Activity:
Transcribe the lines from the start of the data below through the line with "Predicted starting complex, target", word for word and nothing more.

═════ Provided data ═════

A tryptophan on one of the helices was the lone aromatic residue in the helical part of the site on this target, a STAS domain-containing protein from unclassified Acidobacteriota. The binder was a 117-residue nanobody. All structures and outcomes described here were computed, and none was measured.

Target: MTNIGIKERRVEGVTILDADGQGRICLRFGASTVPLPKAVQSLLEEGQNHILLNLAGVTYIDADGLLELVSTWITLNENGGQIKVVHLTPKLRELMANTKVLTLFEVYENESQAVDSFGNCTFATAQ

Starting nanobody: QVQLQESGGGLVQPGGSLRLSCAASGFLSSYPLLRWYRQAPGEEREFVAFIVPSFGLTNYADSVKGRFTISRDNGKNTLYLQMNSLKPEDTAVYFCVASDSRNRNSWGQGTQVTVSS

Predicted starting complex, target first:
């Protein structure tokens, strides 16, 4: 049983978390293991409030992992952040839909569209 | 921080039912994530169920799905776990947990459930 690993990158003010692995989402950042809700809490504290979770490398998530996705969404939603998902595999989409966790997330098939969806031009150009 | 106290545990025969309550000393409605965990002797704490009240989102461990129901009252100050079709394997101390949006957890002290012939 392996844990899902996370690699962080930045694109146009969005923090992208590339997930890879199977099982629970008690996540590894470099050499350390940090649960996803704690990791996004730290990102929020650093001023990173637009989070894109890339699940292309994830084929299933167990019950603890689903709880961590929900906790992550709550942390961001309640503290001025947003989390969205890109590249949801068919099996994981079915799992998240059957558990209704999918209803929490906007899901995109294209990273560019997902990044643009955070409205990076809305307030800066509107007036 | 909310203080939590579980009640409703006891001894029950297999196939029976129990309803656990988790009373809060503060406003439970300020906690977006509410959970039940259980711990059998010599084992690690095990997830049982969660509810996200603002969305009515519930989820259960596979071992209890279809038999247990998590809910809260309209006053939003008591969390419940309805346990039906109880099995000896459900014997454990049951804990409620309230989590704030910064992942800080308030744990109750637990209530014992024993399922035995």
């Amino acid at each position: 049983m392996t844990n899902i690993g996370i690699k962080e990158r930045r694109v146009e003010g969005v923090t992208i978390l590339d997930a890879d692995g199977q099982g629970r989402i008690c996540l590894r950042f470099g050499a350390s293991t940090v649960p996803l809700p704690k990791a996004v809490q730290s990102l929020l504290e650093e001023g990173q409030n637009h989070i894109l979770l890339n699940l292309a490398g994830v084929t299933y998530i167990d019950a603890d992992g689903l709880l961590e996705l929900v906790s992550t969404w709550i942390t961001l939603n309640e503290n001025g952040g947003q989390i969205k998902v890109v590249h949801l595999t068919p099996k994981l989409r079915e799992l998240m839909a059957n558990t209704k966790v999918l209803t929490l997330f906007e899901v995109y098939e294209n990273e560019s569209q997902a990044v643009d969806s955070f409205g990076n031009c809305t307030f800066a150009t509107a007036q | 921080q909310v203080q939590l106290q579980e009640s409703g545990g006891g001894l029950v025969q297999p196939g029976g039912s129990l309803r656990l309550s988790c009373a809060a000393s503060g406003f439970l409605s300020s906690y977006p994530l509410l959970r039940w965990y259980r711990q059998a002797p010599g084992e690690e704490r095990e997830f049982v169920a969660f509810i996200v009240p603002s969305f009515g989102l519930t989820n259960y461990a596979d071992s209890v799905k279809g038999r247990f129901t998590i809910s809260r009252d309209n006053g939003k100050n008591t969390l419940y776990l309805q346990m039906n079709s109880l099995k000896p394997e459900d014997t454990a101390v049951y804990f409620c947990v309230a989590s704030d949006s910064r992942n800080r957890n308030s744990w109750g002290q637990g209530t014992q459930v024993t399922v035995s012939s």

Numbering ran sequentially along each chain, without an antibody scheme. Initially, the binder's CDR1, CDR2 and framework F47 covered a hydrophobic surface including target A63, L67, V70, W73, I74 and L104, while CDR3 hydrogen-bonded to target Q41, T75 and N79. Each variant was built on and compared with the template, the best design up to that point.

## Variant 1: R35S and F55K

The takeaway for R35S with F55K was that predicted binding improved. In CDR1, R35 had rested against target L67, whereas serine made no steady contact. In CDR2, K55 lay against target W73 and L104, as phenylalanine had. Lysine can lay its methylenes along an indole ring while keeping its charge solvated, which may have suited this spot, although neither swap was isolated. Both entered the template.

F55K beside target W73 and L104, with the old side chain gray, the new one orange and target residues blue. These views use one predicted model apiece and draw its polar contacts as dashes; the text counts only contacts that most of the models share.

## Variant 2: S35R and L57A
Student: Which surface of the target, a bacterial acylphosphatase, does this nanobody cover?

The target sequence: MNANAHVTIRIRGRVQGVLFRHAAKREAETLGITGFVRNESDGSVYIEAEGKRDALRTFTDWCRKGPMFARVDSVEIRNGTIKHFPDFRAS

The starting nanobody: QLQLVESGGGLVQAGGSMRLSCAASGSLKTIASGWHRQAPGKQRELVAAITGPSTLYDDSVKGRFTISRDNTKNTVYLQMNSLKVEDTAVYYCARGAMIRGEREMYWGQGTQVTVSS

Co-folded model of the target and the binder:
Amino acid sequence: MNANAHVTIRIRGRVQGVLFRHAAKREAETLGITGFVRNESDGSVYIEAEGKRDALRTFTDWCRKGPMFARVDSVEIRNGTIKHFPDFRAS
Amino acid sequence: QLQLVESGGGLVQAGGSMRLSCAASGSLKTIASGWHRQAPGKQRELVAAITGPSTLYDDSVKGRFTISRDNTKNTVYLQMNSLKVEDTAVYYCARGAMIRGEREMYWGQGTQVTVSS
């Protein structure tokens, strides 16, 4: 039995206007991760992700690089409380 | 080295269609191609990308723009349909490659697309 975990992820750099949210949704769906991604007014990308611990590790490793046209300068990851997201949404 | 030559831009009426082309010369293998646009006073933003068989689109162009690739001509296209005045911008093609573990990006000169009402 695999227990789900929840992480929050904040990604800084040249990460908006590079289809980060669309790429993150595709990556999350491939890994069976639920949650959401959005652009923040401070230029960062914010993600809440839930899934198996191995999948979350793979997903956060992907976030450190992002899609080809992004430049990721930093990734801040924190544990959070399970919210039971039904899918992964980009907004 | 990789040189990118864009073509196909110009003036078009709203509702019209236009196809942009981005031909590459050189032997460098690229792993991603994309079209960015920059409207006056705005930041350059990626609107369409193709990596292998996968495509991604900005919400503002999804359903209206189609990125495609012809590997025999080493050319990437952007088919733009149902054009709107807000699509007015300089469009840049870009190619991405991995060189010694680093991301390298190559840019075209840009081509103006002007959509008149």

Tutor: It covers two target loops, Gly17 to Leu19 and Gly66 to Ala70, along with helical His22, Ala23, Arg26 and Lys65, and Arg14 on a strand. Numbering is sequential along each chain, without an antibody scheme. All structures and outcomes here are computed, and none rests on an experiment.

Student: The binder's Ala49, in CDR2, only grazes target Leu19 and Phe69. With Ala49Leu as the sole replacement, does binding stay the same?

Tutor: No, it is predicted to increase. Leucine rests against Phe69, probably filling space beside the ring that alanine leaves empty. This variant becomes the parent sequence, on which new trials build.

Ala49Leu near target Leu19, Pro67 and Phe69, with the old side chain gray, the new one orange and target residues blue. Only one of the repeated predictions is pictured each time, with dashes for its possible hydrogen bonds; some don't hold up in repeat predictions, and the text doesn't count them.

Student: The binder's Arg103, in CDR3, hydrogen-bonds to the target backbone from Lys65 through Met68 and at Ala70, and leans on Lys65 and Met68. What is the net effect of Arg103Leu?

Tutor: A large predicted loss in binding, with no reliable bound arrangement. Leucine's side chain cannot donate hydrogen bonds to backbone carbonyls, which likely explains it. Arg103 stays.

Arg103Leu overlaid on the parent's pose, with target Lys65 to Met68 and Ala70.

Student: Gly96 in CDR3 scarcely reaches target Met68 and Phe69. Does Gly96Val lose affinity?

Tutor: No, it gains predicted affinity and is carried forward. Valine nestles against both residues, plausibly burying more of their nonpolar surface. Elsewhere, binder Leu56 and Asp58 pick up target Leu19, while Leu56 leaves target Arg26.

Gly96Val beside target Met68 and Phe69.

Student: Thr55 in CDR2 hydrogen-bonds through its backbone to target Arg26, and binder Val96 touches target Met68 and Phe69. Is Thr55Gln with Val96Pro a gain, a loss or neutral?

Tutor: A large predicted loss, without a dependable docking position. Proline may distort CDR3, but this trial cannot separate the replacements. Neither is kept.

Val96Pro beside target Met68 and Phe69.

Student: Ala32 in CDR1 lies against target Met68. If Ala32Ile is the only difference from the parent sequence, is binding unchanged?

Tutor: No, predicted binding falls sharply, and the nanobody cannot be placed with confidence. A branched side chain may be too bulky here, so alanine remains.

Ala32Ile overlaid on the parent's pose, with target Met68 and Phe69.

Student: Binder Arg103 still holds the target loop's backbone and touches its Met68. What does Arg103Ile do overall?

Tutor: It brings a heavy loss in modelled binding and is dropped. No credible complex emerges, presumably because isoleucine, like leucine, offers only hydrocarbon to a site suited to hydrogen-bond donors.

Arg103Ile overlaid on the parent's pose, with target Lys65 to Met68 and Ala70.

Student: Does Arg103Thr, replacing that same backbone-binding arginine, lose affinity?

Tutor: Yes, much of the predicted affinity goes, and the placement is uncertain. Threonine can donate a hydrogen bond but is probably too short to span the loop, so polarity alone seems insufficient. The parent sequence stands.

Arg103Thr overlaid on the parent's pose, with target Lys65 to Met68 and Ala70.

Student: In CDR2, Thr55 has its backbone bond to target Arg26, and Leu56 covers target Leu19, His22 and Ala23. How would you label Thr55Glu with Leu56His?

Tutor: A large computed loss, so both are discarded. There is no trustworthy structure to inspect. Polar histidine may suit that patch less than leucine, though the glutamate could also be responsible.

═════

Reply:
A tryptophan on one of the helices was the lone aromatic residue in the helical part of the site on this target, a STAS domain-containing protein from unclassified Acidobacteriota. The binder was a 117-residue nanobody. All structures and outcomes described here were computed, and none was measured.

Target: MTNIGIKERRVEGVTILDADGQGRICLRFGASTVPLPKAVQSLLEEGQNHILLNLAGVTYIDADGLLELVSTWITLNENGGQIKVVHLTPKLRELMANTKVLTLFEVYENESQAVDSFGNCTFATAQ

Starting nanobody: QVQLQESGGGLVQPGGSLRLSCAASGFLSSYPLLRWYRQAPGEEREFVAFIVPSFGLTNYADSVKGRFTISRDNGKNTLYLQMNSLKPEDTAVYFCVASDSRNRNSWGQGTQVTVSS

Predicted starting complex, target first:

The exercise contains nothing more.